After The LovedOne tweaked a disc in her cervical spine our ability to do multi-day backpacks pretty much came to an end (this was before we discovered ME-2 Packs). I despaired at ever being able to share with her the High Sierra – where I had spent almost all of the 1980s backpacking and climbing. Then it dawned on me (duh!) that the Yosemite High Sierra Camps offered us another chance. With these, you carry just your personal gear – which I can do for both of us – and the camps supply tents and food. There are a total of five camps and the ideal trip is to hike them in a continuous loop. But access is limited by a lottery (which this year had 3900 applications for 900 spaces), so we weren’t able to score a loop but did score the highest (Vogelsang), lowest (Merced Lake), and most remote (both) of the five camps.
So we made it in to a combined backpack and road trip,
by first visiting the old mining town of Bodie, California (now Bodie State Historic Park),
then doing an acclimatization hike to Fern Lake above the June Lake Valley,
and then wandering out to the see the tufa columns at the Mono Lake Tufa State Natural Reserve.

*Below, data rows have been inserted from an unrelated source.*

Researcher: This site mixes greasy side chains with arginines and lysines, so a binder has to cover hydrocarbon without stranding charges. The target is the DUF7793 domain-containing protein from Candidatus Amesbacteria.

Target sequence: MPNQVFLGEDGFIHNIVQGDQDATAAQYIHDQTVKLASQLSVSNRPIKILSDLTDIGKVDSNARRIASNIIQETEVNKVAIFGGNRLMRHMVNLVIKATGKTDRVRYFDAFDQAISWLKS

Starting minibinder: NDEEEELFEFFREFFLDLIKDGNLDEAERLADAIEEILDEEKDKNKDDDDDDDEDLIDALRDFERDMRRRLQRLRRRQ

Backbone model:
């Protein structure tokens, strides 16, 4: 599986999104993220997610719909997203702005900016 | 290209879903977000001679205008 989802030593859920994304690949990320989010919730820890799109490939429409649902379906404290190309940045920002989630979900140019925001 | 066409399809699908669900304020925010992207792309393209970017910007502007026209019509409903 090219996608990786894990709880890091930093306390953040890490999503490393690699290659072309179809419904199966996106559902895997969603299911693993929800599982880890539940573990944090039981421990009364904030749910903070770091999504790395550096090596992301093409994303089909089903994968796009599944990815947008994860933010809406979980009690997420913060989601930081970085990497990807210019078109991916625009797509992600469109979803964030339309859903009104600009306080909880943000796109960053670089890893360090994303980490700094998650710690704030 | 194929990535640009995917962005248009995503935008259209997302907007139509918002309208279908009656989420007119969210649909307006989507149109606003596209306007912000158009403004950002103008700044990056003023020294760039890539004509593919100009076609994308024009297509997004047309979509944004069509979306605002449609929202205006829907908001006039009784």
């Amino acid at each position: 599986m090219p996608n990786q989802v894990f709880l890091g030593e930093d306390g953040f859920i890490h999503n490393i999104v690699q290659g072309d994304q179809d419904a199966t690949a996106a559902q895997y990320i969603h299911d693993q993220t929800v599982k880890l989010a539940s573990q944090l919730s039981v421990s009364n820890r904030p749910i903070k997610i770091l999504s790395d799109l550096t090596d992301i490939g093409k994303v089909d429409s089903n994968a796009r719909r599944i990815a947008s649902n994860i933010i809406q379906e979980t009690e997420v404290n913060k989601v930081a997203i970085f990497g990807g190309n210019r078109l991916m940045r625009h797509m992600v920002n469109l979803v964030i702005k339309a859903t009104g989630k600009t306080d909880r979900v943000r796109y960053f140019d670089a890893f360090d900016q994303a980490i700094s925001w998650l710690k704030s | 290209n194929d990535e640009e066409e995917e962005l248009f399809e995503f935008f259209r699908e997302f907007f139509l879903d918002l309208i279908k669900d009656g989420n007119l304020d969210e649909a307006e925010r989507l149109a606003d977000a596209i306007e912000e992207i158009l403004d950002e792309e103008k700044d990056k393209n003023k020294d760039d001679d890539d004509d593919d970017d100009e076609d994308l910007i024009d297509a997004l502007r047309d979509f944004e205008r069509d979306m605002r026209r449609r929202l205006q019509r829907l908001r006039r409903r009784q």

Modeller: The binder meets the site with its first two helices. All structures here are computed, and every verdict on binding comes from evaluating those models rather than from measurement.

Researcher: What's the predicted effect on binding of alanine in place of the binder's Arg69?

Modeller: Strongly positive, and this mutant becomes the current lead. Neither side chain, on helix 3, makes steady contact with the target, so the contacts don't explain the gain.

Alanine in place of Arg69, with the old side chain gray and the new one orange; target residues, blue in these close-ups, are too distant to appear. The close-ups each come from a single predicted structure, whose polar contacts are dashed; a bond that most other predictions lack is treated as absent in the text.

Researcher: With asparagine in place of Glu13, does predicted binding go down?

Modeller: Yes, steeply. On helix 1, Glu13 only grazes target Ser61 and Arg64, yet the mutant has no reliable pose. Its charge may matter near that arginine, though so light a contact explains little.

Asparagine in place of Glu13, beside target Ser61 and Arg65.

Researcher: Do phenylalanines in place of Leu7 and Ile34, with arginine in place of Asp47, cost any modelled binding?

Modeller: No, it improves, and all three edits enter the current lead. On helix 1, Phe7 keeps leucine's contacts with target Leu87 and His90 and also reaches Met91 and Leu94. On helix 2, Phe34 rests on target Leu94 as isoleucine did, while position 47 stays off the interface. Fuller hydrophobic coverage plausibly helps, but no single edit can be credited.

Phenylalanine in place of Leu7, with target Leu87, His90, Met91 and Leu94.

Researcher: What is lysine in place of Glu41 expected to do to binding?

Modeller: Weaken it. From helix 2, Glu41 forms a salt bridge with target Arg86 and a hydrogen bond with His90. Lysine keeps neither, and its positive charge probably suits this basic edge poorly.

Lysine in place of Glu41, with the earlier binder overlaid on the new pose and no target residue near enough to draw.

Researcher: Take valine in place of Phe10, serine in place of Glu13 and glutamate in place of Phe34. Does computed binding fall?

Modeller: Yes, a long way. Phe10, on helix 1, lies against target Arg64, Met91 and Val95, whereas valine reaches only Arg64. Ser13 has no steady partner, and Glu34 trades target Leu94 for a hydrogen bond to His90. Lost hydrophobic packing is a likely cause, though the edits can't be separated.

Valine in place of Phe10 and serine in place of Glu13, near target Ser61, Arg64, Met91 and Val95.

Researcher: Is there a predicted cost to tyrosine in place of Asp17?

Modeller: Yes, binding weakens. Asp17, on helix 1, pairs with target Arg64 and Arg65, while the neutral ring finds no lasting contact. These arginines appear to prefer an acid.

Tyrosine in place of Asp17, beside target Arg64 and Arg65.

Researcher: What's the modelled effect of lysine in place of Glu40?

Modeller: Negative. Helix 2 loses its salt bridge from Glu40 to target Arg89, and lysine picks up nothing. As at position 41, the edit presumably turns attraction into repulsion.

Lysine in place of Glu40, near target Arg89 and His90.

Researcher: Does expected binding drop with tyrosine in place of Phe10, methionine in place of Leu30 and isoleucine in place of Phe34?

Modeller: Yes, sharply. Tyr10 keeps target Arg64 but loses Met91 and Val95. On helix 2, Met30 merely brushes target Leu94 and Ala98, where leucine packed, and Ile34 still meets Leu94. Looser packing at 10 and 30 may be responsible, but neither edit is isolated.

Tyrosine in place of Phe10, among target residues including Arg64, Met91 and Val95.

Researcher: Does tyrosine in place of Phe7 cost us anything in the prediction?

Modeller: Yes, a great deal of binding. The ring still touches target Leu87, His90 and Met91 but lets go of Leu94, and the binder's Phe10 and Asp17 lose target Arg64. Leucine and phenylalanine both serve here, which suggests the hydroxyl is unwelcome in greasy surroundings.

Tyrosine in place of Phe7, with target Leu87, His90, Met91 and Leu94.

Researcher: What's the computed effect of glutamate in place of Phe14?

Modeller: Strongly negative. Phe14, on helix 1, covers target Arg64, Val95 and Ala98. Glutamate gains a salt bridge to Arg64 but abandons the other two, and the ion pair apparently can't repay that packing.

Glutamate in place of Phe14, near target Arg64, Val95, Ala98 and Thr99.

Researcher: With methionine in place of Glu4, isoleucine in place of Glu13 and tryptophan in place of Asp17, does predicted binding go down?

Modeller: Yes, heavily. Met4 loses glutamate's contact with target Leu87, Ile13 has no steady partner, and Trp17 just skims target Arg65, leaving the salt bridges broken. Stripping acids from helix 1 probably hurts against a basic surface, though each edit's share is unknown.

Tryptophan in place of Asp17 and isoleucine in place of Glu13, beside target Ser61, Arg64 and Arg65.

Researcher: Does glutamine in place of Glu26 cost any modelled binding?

Finally, we entered Yosemite National Park at its Tioga Pass entrance,
where we did another little warm-up hike to the 12,900’ level on Mount Dana,
with views of Mono Lake to the east (smoke from wildfires in Nevada obscured any distant views),
and the northern Sierra and Yosemite to the west. The pointy peak on the left horizon is Cathedral Peak, which I climbed back in the mid-1980s.

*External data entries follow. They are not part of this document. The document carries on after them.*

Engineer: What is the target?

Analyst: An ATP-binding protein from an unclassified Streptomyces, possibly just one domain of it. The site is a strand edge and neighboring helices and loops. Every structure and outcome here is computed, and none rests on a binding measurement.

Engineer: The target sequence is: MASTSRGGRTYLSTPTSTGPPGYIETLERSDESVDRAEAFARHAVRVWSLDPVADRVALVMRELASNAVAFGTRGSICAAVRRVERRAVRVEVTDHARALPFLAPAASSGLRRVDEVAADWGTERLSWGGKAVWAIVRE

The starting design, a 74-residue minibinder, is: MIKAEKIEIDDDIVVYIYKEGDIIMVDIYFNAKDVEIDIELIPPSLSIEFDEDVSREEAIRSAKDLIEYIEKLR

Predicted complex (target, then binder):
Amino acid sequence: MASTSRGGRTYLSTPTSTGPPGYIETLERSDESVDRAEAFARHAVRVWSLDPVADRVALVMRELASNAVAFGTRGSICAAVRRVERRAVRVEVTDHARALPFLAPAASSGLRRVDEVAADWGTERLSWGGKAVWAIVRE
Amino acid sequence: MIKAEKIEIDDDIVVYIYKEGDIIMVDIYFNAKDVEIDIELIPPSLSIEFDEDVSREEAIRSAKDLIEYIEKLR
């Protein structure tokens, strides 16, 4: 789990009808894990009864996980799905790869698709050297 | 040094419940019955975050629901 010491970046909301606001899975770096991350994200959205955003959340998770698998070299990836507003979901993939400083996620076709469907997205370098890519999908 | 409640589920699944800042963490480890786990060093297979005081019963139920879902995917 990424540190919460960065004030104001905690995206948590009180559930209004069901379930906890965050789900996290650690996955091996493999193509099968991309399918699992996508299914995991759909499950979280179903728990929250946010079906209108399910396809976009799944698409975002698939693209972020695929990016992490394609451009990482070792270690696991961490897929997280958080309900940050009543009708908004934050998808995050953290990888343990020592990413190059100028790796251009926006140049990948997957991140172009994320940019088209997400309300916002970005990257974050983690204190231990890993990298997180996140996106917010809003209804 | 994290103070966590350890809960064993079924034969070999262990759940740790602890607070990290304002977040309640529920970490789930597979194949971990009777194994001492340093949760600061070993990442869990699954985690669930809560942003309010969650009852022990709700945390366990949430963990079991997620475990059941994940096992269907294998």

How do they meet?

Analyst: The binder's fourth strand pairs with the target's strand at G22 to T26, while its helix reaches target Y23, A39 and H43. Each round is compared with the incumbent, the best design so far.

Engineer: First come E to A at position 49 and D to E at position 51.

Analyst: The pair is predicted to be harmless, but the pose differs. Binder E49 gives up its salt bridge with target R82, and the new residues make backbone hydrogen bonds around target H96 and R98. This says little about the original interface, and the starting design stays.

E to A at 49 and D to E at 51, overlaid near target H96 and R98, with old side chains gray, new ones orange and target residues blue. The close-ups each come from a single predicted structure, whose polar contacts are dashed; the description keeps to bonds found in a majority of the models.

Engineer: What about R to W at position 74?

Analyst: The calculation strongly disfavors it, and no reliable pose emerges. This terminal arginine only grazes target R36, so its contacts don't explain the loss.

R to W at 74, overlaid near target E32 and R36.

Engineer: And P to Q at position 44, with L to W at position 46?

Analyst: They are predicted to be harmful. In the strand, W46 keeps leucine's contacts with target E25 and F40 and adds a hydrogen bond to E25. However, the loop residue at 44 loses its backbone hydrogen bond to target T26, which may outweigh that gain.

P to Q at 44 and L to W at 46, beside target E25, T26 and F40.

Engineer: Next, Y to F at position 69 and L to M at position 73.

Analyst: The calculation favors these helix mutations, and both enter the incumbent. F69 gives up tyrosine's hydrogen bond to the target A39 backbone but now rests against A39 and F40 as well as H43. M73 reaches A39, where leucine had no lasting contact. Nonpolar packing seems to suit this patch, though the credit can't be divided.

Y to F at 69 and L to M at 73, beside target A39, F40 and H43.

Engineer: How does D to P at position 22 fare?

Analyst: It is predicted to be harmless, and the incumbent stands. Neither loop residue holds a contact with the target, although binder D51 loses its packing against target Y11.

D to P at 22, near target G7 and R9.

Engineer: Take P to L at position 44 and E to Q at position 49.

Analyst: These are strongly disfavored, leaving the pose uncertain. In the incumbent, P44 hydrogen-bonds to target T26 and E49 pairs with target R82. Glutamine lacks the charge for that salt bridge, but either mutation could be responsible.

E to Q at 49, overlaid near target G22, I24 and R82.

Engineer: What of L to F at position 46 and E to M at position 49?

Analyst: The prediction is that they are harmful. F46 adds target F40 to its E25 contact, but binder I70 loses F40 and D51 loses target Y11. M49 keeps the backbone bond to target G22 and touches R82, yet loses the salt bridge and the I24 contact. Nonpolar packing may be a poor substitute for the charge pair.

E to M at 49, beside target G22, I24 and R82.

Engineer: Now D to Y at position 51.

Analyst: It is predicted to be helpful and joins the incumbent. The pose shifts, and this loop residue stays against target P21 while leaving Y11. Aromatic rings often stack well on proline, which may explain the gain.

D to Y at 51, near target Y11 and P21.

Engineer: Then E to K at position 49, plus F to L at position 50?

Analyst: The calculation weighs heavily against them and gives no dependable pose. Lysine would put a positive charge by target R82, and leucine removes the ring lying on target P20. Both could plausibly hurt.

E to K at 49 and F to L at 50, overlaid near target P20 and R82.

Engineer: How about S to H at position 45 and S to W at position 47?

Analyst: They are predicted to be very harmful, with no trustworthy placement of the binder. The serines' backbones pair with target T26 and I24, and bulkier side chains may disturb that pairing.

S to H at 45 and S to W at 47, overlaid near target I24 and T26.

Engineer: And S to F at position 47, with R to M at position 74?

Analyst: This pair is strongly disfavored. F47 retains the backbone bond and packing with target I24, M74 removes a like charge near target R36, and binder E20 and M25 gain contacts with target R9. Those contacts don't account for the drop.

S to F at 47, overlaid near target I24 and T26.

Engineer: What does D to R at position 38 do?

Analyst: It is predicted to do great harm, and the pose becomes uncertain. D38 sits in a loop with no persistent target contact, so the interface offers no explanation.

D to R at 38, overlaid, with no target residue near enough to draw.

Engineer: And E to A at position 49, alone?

We spent our first night in the Park at the Tuolumne Meadows Lodge,
so we could practice not sleeping on the ground. These canvas cabins are taken down each winter and stored. Their continued use harkens back to the founding of the High Sierra Camps in 1916 – they beat the heck out of sleeping on a thin pad in a cramped tent!
Next morning, we were off to Vogelsang High Sierra Camp (HSC) on the John Muir Trail,
across the Tuolumne River,
up Rafferty Creek toward Fletcher Peak,
and on to the camp at its base,
where, after a hearty dinner (cooked by someone else and cleaned-up after by someone else), we settled in for the night.

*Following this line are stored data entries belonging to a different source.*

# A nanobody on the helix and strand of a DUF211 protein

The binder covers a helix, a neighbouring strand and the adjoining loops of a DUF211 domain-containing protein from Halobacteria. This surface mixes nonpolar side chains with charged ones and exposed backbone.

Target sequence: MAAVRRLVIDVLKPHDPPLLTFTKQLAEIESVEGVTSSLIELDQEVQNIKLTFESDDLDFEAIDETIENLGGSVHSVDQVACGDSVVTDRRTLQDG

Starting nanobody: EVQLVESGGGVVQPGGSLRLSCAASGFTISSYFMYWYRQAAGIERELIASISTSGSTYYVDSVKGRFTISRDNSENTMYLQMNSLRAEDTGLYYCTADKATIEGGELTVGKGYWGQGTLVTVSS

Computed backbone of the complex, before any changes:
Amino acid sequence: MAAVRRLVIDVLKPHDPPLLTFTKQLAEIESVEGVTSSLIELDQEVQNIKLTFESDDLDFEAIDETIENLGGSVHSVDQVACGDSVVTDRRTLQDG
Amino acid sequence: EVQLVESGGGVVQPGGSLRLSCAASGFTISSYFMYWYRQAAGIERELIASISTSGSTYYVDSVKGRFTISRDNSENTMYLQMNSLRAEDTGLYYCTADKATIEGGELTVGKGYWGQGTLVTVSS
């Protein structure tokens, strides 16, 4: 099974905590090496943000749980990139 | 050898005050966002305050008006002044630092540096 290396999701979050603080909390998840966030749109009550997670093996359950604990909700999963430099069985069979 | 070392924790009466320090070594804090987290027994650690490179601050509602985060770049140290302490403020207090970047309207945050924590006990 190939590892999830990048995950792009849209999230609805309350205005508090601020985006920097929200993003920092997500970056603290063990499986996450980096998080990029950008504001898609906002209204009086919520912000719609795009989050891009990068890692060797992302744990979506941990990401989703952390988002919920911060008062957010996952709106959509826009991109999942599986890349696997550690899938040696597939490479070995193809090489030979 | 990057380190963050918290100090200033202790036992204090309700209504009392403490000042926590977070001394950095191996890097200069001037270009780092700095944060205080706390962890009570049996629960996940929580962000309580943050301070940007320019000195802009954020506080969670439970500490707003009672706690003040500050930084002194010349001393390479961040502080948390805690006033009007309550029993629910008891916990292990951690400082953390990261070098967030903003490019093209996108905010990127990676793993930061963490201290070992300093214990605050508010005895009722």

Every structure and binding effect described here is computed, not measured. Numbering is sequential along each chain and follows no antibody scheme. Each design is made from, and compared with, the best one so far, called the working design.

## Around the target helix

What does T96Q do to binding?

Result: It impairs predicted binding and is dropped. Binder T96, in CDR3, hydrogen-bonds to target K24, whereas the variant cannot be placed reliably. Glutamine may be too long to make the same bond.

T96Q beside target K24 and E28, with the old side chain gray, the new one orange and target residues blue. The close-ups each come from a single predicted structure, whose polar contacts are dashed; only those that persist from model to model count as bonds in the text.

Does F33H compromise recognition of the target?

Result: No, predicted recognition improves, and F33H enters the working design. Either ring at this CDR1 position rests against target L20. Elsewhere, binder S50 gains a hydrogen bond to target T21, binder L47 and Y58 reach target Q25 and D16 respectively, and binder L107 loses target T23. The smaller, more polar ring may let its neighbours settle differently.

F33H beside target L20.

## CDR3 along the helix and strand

we headed toward the Merced Lake HSC via Vogelsang Pass and Lewis Creek.
Halfway down to Merced Lake, we passed where Florence Creek cascades down over bare granite in a style so typical of the Sierras.
Further down, we started seeing Half Dome in the distance, with Merced Lake in the foreground.
And then, hot, dusty, and a little tired, we arrived in the Merced Lake HSC.
We spent two indolent nights here, just hanging out and enjoying the Sierras at this, the most remote, of the HSCs. We did get motivated to visit Merced Lake,
but, after that, inertia won out and we just read and waited for dinner and moonrise.
After two days of slacking, we had to get back up to Vogelsang HSC – now 7.5 miles and 3,000 feet above us.
To make a partial loop out of our hike back, and for a change of scenery, we returned via Fletcher Creek, which is bordered by huge granite domes and cliffs,
with the creek running down a long series of granite stairsteps.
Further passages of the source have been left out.